I took the opportunity to throw the dog in the car and drive to Texas. A big carbon footprint flaneur dying to write, so I thought, get free and act fast. Turns out that was dumb. By the time I got to Atlanta not only was the TRO lifted but the contractor was in the park and had begun chopping. They hit the cherry trees first, the prettiest part of the park though the whole thing is so damn beautiful. They moved on to the Linden trees near the dance circle where poets read during our biggest demonstration last April—1,500 people came, Ryan McGinley said. No press of course.

They had cut nineteen trees out of 991 when the new case being decided on December 20 gave us a TRO again. Three people arrested so far. Alice O’Malley did it again. And Sarah Wellington of course. Harriet Hirshorn, who suffers from claustrophobia wound up in a cell. That was bold. Laura keeps playing her trumpet. Taj is there. I was following it on social media and by phone and posting and not sure whether to admit in my posts that I was here in Texas and not there with my boots on the ground with my comrades.
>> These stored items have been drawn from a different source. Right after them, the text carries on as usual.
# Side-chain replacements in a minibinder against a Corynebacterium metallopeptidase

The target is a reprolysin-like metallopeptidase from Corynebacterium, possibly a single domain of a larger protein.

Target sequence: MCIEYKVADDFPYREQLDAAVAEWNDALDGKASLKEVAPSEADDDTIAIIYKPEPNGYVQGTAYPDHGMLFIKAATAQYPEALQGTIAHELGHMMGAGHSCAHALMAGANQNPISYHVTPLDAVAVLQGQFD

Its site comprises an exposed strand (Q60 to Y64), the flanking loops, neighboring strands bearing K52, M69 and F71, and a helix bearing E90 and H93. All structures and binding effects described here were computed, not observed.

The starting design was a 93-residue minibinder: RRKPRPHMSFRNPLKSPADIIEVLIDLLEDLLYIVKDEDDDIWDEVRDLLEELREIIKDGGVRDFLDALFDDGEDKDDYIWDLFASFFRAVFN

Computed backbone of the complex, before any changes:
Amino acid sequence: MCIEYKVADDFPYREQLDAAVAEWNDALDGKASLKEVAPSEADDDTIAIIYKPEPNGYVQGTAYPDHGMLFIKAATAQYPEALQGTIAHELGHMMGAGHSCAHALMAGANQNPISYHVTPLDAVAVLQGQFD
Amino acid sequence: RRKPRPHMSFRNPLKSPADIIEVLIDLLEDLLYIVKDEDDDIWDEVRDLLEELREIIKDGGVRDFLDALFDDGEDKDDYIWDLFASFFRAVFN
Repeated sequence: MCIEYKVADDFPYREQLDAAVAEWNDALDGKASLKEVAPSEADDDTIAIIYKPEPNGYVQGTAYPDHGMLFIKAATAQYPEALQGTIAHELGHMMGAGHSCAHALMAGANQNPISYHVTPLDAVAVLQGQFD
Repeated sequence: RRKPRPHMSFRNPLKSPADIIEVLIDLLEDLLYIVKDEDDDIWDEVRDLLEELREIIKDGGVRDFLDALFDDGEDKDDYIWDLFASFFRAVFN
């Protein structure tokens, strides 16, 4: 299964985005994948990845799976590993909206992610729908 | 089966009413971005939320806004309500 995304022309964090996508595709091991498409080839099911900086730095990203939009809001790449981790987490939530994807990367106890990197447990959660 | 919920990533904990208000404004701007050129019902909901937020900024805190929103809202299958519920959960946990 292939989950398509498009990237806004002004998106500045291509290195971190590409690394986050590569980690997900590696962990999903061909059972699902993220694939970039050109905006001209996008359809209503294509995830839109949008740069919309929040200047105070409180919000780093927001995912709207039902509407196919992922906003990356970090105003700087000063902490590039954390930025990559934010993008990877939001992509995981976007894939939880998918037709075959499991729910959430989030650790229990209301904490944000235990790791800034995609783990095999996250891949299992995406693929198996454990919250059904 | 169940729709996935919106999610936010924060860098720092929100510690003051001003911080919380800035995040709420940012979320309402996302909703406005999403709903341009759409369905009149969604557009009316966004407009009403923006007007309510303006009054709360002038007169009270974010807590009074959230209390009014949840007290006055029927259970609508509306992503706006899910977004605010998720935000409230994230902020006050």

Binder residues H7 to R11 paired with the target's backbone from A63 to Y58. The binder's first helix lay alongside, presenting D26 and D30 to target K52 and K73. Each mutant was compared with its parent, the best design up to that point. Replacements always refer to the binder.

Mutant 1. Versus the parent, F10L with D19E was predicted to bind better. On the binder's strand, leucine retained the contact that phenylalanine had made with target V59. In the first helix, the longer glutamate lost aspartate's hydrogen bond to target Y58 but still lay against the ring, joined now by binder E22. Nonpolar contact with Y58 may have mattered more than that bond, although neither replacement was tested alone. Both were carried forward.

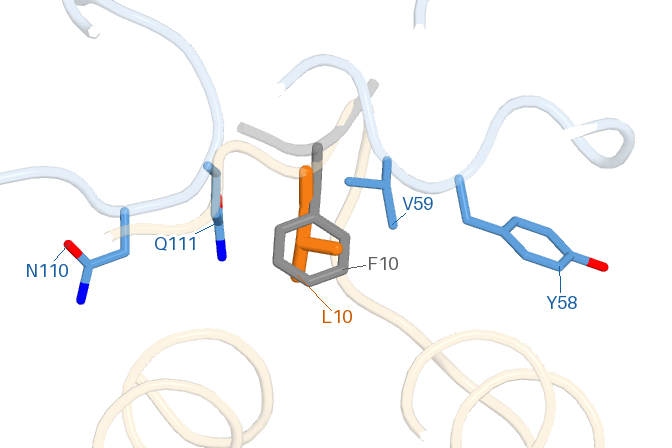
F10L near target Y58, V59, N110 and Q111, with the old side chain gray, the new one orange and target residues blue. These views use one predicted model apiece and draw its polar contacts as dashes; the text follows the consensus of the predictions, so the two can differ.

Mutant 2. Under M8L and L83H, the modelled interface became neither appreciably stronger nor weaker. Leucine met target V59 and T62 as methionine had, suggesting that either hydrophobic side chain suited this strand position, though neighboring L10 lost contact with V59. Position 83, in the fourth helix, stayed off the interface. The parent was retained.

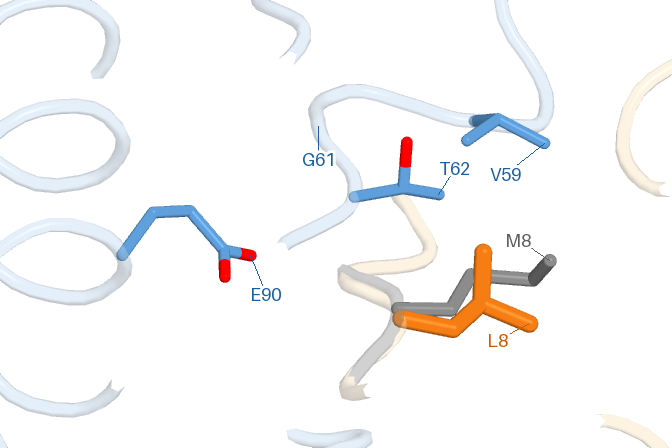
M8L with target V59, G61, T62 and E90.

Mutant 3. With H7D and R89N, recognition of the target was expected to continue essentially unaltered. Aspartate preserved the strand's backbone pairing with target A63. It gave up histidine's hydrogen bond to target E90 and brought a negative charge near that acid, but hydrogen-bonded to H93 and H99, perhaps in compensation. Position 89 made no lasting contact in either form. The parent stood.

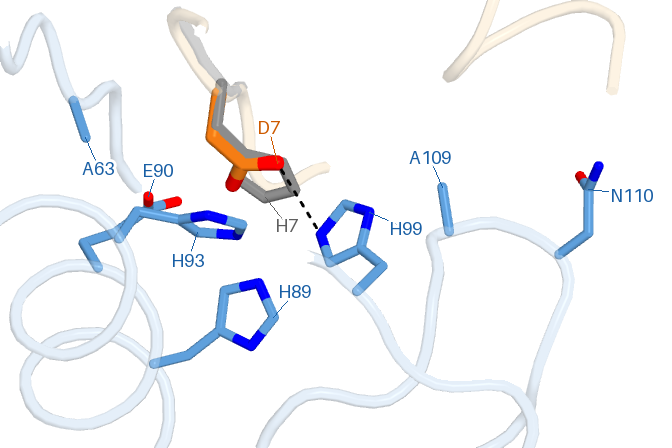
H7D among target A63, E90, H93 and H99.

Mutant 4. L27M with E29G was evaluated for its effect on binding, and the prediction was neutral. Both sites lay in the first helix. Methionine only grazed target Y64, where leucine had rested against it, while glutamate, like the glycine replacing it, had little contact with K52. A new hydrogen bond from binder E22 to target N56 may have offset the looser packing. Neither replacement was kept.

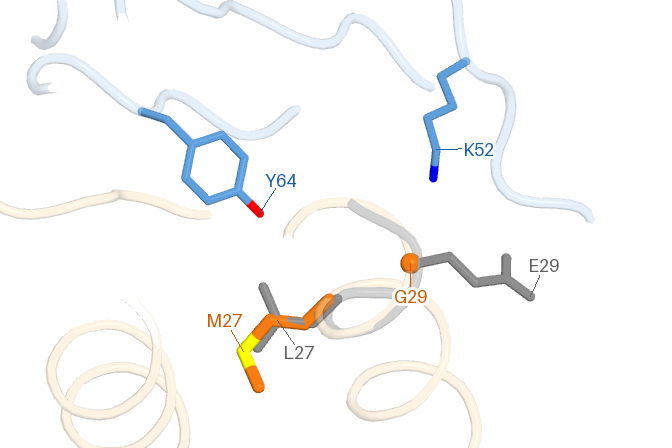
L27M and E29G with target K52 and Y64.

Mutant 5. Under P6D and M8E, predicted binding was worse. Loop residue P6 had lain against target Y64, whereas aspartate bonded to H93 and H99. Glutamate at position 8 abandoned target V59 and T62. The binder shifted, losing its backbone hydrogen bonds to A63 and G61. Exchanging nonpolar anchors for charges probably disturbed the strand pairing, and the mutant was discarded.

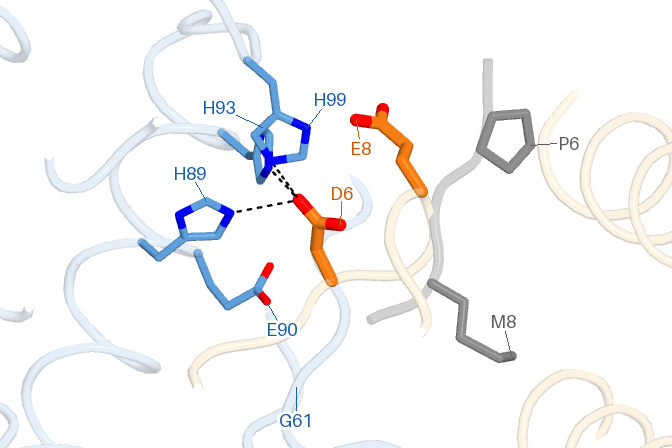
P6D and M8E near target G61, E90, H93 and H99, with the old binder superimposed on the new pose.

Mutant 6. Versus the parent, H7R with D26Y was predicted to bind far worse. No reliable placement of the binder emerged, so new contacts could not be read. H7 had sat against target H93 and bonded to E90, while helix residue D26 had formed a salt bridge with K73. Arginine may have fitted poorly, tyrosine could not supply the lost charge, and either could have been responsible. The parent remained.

People danced. It was marvelous, the joy when the worst had begun to happen and then we got a reprieve. The trees were safe.

But the city’s lawyer declared our TRO not in effect—they didn’t buy it. Does the city have a right to decide what judge to comply with? It was Friday. My friends went down to the park at dawn with copies of the TRO. The contractor got really pissed cause Tommy touched his car. There were scads of cops there. Sorry we’ve got orders from the higher-ups.

Nobody in Albany where the TRO came from could be reached over the weekend, so the city had a double crew working 24/7 buzzing everything down. Playing fields’ trees all gone. I have not looked at my phone while I’m writing this. They were approaching the oldest trees when I last looked. The amphitheater is being destroyed. The southern part of the park is already gone.

Where’s the governor? Where’s a single person on the city council or in the state senate? One lone state assembly member, Yuh-line Niou, stood in objection to the city. Otherwise they are all turning away. 

And what about the mayor. He touts the ESCR plan as if it were the crowning achievement of his time. Thursday came and we lost. What’s left? Is a legal solution the only way? How about an environmental case? We need an expert. De Blasio’s got two weeks left, a lot of friends in real estate, a lot of debt and, you know, it just feels like looting to me. He’s looting the city, that’s all. That’s what it is.

Eileen Myles is a poet with twenty-two books and is a member of @1000people1000 trees and East River Park Action, both opposing the ESCR plan.